- **Task details**: An exact transcription of every entry is required, with the images left out.

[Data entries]

- - - -

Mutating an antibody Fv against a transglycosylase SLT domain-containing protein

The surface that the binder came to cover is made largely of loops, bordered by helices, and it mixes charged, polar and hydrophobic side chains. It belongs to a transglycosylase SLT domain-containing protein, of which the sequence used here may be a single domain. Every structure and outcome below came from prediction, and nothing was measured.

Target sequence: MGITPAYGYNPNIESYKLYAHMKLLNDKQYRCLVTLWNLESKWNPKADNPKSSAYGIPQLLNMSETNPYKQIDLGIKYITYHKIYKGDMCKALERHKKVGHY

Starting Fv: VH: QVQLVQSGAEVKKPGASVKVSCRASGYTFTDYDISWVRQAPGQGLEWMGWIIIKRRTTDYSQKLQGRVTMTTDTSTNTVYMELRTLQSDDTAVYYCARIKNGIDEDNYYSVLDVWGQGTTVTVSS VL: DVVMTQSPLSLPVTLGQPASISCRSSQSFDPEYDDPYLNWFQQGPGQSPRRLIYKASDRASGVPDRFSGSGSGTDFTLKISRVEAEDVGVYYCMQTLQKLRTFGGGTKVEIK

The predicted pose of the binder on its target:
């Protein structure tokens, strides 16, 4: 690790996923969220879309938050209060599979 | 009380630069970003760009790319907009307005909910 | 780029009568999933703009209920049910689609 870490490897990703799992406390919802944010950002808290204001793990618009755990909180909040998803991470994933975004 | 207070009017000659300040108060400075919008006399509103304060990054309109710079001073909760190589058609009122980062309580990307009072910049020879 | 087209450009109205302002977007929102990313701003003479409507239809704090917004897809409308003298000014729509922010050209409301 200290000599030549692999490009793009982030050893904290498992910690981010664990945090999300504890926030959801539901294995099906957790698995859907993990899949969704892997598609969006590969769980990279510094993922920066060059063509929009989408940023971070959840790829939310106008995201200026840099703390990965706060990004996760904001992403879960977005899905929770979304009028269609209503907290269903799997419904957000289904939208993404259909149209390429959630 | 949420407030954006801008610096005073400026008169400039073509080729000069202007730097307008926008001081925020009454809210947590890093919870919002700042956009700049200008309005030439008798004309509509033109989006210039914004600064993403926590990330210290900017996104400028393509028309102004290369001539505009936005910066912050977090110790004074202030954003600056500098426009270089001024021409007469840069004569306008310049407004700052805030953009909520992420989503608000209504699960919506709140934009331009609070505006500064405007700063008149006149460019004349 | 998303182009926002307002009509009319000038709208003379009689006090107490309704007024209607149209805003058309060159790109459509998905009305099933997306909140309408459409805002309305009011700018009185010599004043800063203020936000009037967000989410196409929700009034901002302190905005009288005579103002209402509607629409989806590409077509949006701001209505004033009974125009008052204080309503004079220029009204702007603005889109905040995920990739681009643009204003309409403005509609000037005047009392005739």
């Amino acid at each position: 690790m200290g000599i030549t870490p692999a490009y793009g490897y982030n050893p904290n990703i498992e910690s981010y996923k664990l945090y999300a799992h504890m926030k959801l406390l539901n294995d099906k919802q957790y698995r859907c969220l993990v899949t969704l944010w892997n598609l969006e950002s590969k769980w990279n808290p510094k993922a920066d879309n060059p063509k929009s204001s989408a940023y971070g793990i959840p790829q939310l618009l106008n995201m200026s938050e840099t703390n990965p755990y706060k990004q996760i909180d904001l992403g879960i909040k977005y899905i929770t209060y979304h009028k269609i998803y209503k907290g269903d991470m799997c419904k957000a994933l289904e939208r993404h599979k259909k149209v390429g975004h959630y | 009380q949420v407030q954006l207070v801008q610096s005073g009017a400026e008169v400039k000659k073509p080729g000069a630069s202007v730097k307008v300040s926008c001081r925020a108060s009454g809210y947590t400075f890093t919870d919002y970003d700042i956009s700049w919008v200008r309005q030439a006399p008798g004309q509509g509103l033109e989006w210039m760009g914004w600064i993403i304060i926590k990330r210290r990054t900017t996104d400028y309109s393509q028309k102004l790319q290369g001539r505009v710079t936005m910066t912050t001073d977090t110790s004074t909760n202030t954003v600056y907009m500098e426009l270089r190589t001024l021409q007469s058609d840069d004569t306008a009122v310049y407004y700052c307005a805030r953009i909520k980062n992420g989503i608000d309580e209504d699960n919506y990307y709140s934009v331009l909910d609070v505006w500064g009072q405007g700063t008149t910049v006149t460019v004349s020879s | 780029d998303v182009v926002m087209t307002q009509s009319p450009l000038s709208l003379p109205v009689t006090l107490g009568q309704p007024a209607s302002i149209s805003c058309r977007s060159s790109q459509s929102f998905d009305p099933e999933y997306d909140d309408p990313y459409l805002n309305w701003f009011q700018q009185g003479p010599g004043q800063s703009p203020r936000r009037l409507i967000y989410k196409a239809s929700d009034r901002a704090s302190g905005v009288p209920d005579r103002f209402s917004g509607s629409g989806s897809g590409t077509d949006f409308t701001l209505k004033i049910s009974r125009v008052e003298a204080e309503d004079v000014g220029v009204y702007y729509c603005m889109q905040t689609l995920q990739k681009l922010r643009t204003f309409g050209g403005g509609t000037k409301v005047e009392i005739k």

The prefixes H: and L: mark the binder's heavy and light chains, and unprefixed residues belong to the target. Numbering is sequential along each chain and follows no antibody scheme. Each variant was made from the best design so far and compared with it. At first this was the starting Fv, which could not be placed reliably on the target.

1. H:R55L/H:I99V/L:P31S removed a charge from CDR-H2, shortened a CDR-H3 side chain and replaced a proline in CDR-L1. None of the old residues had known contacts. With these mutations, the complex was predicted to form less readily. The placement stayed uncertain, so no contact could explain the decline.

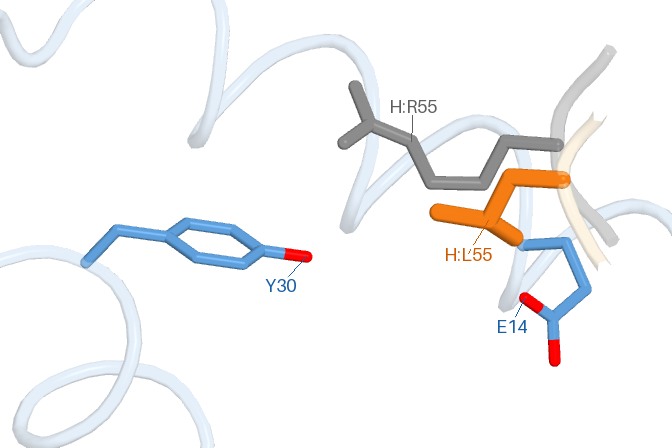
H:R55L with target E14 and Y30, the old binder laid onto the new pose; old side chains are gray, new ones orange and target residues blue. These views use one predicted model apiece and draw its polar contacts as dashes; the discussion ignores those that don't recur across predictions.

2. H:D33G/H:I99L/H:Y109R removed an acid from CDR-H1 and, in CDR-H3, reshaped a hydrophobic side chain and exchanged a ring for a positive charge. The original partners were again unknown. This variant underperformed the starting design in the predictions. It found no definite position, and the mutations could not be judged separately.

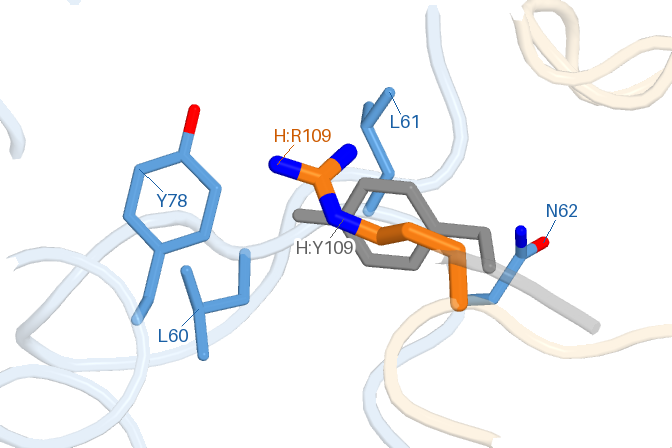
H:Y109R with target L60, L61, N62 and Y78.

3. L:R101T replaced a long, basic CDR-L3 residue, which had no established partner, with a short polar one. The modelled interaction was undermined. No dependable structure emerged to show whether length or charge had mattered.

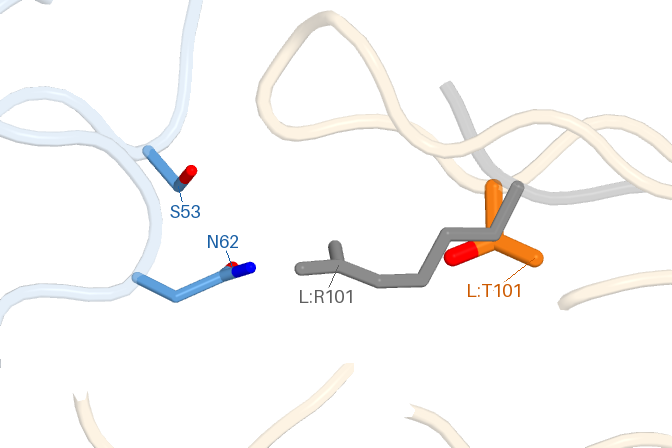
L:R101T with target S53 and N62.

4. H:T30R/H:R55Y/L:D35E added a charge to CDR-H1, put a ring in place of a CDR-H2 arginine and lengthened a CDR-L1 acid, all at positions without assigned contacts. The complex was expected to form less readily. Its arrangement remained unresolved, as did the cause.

- - - -

- **Exercise answer**:
Mutating an antibody Fv against a transglycosylase SLT domain-containing protein

The surface that the binder came to cover is made largely of loops, bordered by helices, and it mixes charged, polar and hydrophobic side chains. It belongs to a transglycosylase SLT domain-containing protein, of which the sequence used here may be a single domain. Every structure and outcome below came from prediction, and nothing was measured.

Target sequence: MGITPAYGYNPNIESYKLYAHMKLLNDKQYRCLVTLWNLESKWNPKADNPKSSAYGIPQLLNMSETNPYKQIDLGIKYITYHKIYKGDMCKALERHKKVGHY

Starting Fv: VH: QVQLVQSGAEVKKPGASVKVSCRASGYTFTDYDISWVRQAPGQGLEWMGWIIIKRRTTDYSQKLQGRVTMTTDTSTNTVYMELRTLQSDDTAVYYCARIKNGIDEDNYYSVLDVWGQGTTVTVSS VL: DVVMTQSPLSLPVTLGQPASISCRSSQSFDPEYDDPYLNWFQQGPGQSPRRLIYKASDRASGVPDRFSGSGSGTDFTLKISRVEAEDVGVYYCMQTLQKLRTFGGGTKVEIK

The predicted pose of the binder on its target:
């Protein structure tokens, strides 16, 4: 690790996923969220879309938050209060599979 | 009380630069970003760009790319907009307005909910 | 780029009568999933703009209920049910689609 870490490897990703799992406390919802944010950002808290204001793990618009755990909180909040998803991470994933975004 | 207070009017000659300040108060400075919008006399509103304060990054309109710079001073909760190589058609009122980062309580990307009072910049020879 | 087209450009109205302002977007929102990313701003003479409507239809704090917004897809409308003298000014729509922010050209409301 200290000599030549692999490009793009982030050893904290498992910690981010664990945090999300504890926030959801539901294995099906957790698995859907993990899949969704892997598609969006590969769980990279510094993922920066060059063509929009989408940023971070959840790829939310106008995201200026840099703390990965706060990004996760904001992403879960977005899905929770979304009028269609209503907290269903799997419904957000289904939208993404259909149209390429959630 | 949420407030954006801008610096005073400026008169400039073509080729000069202007730097307008926008001081925020009454809210947590890093919870919002700042956009700049200008309005030439008798004309509509033109989006210039914004600064993403926590990330210290900017996104400028393509028309102004290369001539505009936005910066912050977090110790004074202030954003600056500098426009270089001024021409007469840069004569306008310049407004700052805030953009909520992420989503608000209504699960919506709140934009331009609070505006500064405007700063008149006149460019004349 | 998303182009926002307002009509009319000038709208003379009689006090107490309704007024209607149209805003058309060159790109459509998905009305099933997306909140309408459409805002309305009011700018009185010599004043800063203020936000009037967000989410196409929700009034901002302190905005009288005579103002209402509607629409989806590409077509949006701001209505004033009974125009008052204080309503004079220029009204702007603005889109905040995920990739681009643009204003309409403005509609000037005047009392005739």
């Amino acid at each position: 690790m200290g000599i030549t870490p692999a490009y793009g490897y982030n050893p904290n990703i498992e910690s981010y996923k664990l945090y999300a799992h504890m926030k959801l406390l539901n294995d099906k919802q957790y698995r859907c969220l993990v899949t969704l944010w892997n598609l969006e950002s590969k769980w990279n808290p510094k993922a920066d879309n060059p063509k929009s204001s989408a940023y971070g793990i959840p790829q939310l618009l106008n995201m200026s938050e840099t703390n990965p755990y706060k990004q996760i909180d904001l992403g879960i909040k977005y899905i929770t209060y979304h009028k269609i998803y209503k907290g269903d991470m799997c419904k957000a994933l289904e939208r993404h599979k259909k149209v390429g975004h959630y | 009380q949420v407030q954006l207070v801008q610096s005073g009017a400026e008169v400039k000659k073509p080729g000069a630069s202007v730097k307008v300040s926008c001081r925020a108060s009454g809210y947590t400075f890093t919870d919002y970003d700042i956009s700049w919008v200008r309005q030439a006399p008798g004309q509509g509103l033109e989006w210039m760009g914004w600064i993403i304060i926590k990330r210290r990054t900017t996104d400028y309109s393509q028309k102004l790319q290369g001539r505009v710079t936005m910066t912050t001073d977090t110790s004074t909760n202030t954003v600056y907009m500098e426009l270089r190589t001024l021409q007469s058609d840069d004569t306008a009122v310049y407004y700052c307005a805030r953009i909520k980062n992420g989503i608000d309580e209504d699960n919506y990307y709140s934009v331009l909910d609070v505006w500064g009072q405007g700063t008149t910049v006149t460019v004349s020879s | 780029d998303v182009v926002m087209t307002q009509s009319p450009l000038s709208l003379p109205v009689t006090l107490g009568q309704p007024a209607s302002i149209s805003c058309r977007s060159s790109q459509s929102f998905d009305p099933e999933y997306d909140d309408p990313y459409l805002n309305w701003f009011q700018q009185g003479p010599g004043q800063s703009p203020r936000r009037l409507i967000y989410k196409a239809s929700d009034r901002a704090s302190g905005v009288p209920d005579r103002f209402s917004g509607s629409g989806s897809g590409t077509d949006f409308t701001l209505k004033i049910s009974r125009v008052e003298a204080e309503d004079v000014g220029v009204y702007y729509c603005m889109q905040t689609l995920q990739k681009l922010r643009t204003f309409g050209g403005g509609t000037k409301v005047e009392i005739k």

The prefixes H: and L: mark the binder's heavy and light chains, and unprefixed residues belong to the target. Numbering is sequential along each chain and follows no antibody scheme. Each variant was made from the best design so far and compared with it. At first this was the starting Fv, which could not be placed reliably on the target.

1. H:R55L/H:I99V/L:P31S removed a charge from CDR-H2, shortened a CDR-H3 side chain and replaced a proline in CDR-L1. None of the old residues had known contacts. With these mutations, the complex was predicted to form less readily. The placement stayed uncertain, so no contact could explain the decline.

H:R55L with target E14 and Y30, the old binder laid onto the new pose; old side chains are gray, new ones orange and target residues blue. These views use one predicted model apiece and draw its polar contacts as dashes; the discussion ignores those that don't recur across predictions.

2. H:D33G/H:I99L/H:Y109R removed an acid from CDR-H1 and, in CDR-H3, reshaped a hydrophobic side chain and exchanged a ring for a positive charge. The original partners were again unknown. This variant underperformed the starting design in the predictions. It found no definite position, and the mutations could not be judged separately.

H:Y109R with target L60, L61, N62 and Y78.

3. L:R101T replaced a long, basic CDR-L3 residue, which had no established partner, with a short polar one. The modelled interaction was undermined. No dependable structure emerged to show whether length or charge had mattered.

L:R101T with target S53 and N62.

4. H:T30R/H:R55Y/L:D35E added a charge to CDR-H1, put a ring in place of a CDR-H2 arginine and lengthened a CDR-L1 acid, all at positions without assigned contacts. The complex was expected to form less readily. Its arrangement remained unresolved, as did the cause.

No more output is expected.